» WHAT YOU SHOULD DO: Your task is to repeat exactly the lines below between the line holding "Each round mutates" and the line holding "Result: It is", inclusive, and only those.

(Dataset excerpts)
- Opening Delimiter -
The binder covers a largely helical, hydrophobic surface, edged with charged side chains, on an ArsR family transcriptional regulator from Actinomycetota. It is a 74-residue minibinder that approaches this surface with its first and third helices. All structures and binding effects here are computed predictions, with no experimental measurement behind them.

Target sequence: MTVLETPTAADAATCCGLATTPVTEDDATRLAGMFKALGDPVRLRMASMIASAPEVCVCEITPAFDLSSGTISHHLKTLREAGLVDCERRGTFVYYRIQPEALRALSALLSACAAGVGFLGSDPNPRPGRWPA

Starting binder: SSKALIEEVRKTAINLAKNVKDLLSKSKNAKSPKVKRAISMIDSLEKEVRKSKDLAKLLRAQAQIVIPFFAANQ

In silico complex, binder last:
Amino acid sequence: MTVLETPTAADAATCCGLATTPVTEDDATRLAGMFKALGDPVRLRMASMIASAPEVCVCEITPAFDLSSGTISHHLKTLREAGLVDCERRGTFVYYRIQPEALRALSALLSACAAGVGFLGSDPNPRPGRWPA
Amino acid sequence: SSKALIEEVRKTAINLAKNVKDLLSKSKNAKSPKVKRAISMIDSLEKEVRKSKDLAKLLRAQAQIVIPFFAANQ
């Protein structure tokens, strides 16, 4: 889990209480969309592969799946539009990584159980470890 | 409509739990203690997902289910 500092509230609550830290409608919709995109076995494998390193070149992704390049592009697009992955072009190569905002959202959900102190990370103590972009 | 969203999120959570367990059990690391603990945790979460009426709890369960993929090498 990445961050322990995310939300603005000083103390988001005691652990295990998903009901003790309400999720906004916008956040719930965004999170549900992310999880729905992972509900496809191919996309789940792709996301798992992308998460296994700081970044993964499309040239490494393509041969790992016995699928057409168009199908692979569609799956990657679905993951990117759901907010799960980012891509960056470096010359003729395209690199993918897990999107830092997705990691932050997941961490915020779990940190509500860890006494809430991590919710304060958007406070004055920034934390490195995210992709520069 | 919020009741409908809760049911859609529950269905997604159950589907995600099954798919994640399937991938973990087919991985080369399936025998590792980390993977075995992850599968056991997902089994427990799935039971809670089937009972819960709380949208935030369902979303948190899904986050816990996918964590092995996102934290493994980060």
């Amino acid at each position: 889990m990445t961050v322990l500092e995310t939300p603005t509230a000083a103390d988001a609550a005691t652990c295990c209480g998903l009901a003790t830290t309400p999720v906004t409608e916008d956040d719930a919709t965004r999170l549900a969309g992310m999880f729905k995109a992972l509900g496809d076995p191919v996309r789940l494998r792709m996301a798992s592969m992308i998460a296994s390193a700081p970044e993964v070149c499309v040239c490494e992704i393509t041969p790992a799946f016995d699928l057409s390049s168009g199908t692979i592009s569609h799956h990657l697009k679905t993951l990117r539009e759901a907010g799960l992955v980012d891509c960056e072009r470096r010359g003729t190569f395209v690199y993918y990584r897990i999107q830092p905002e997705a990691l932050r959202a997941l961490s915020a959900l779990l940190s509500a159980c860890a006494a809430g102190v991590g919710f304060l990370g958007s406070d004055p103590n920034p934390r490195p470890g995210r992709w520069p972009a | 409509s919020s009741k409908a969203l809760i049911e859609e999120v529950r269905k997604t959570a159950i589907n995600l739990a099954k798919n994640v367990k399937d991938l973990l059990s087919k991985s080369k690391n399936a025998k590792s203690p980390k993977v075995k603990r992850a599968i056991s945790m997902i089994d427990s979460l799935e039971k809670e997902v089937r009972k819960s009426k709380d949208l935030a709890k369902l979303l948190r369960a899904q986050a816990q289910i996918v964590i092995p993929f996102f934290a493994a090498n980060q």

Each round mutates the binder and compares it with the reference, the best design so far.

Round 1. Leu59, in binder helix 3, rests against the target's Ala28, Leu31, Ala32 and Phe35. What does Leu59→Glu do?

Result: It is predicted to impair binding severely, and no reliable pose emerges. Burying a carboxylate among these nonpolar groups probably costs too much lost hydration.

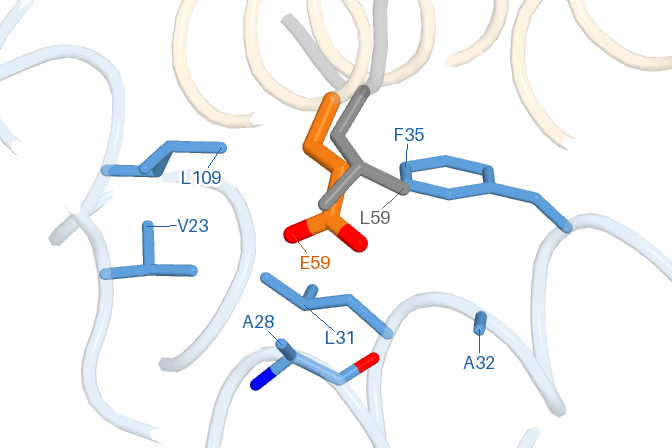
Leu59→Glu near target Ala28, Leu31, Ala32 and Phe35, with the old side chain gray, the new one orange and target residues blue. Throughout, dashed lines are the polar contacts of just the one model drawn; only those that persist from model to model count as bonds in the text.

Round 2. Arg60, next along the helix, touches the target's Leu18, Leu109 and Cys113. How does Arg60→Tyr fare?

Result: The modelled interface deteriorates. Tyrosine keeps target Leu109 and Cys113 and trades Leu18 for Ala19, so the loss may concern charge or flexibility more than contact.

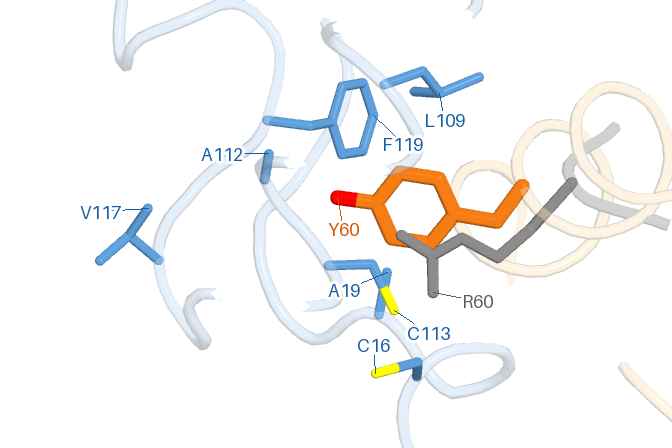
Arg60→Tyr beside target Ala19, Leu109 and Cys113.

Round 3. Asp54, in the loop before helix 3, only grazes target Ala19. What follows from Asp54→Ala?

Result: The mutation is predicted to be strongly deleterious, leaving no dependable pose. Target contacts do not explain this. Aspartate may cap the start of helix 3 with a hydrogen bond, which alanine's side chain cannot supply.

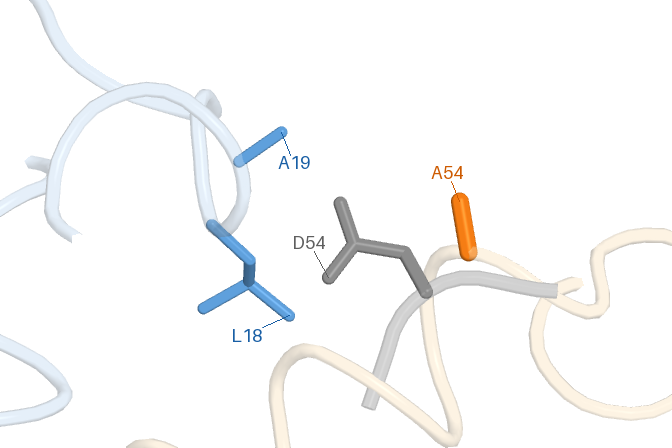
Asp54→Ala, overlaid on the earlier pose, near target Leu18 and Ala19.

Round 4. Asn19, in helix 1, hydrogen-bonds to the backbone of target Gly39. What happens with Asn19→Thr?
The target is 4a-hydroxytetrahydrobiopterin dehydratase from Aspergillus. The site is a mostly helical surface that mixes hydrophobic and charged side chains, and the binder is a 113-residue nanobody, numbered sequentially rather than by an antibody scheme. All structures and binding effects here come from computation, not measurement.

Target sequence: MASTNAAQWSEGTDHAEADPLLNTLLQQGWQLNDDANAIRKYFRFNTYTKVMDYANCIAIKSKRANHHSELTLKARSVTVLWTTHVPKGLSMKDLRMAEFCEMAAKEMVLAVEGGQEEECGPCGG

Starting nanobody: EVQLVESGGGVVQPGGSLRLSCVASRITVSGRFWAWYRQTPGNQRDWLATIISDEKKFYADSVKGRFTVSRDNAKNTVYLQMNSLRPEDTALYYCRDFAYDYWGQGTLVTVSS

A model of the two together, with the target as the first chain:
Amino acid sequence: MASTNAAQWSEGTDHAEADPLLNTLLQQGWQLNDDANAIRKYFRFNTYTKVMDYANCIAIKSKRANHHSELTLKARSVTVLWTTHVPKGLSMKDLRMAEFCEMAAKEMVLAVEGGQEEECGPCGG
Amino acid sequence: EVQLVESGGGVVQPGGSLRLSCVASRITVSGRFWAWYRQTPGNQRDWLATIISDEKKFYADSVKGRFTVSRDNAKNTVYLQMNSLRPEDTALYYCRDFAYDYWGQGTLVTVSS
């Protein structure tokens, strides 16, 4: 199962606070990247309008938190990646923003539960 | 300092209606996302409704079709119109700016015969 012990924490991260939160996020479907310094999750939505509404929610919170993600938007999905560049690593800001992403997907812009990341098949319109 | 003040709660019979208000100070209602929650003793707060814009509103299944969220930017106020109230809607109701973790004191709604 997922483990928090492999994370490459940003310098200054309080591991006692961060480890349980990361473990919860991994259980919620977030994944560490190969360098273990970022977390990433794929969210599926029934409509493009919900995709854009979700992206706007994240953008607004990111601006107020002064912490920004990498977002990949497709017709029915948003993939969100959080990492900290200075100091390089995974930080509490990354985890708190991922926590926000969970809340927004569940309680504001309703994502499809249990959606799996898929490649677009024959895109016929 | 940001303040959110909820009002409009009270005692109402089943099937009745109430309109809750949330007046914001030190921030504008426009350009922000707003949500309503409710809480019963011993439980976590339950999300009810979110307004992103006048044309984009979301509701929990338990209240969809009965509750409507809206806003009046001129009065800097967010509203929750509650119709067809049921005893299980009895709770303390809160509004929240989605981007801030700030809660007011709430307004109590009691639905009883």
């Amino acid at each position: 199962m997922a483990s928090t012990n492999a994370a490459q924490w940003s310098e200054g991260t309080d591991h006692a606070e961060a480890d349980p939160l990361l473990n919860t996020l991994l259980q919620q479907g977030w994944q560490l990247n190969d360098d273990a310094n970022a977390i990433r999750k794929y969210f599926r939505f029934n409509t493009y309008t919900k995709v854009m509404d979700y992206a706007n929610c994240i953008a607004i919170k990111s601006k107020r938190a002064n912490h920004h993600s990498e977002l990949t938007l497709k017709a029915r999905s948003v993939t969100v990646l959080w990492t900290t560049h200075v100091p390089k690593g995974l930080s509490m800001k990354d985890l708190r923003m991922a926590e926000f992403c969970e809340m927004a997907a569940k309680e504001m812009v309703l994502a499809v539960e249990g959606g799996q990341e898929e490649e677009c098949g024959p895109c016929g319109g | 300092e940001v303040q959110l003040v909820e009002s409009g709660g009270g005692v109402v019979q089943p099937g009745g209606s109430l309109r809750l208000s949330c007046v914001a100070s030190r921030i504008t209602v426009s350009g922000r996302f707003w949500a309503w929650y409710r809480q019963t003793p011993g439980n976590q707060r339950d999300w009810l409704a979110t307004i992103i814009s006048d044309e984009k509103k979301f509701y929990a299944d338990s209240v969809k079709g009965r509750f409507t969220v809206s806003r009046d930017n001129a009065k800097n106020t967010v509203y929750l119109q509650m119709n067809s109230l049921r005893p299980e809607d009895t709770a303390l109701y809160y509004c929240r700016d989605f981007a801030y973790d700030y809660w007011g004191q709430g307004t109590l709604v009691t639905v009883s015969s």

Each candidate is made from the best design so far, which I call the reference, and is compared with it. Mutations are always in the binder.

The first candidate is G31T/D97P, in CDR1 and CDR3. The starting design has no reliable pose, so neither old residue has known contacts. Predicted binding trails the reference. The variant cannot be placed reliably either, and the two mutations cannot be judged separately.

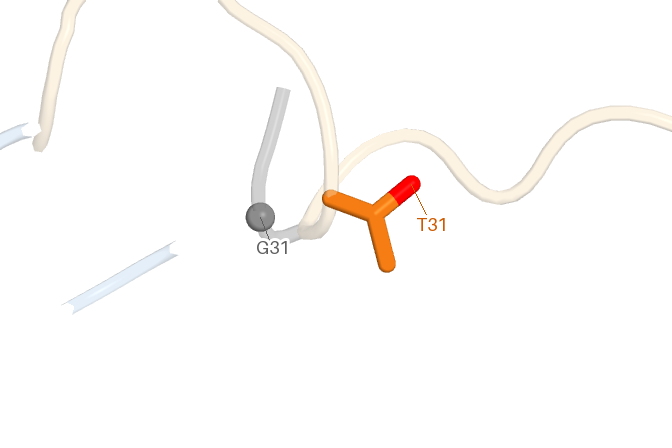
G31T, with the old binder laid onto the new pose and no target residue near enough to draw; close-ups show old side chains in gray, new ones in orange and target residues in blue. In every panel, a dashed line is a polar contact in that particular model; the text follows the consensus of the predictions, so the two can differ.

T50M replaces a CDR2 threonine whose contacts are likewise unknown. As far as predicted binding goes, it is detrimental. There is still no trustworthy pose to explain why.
- Closing Delimiter -
» FINISHED TASK:
Each round mutates the binder and compares it with the reference, the best design so far.

Round 1. Leu59, in binder helix 3, rests against the target's Ala28, Leu31, Ala32 and Phe35. What does Leu59→Glu do?

Result: It is predicted to impair binding severely, and no reliable pose emerges. Burying a carboxylate among these nonpolar groups probably costs too much lost hydration.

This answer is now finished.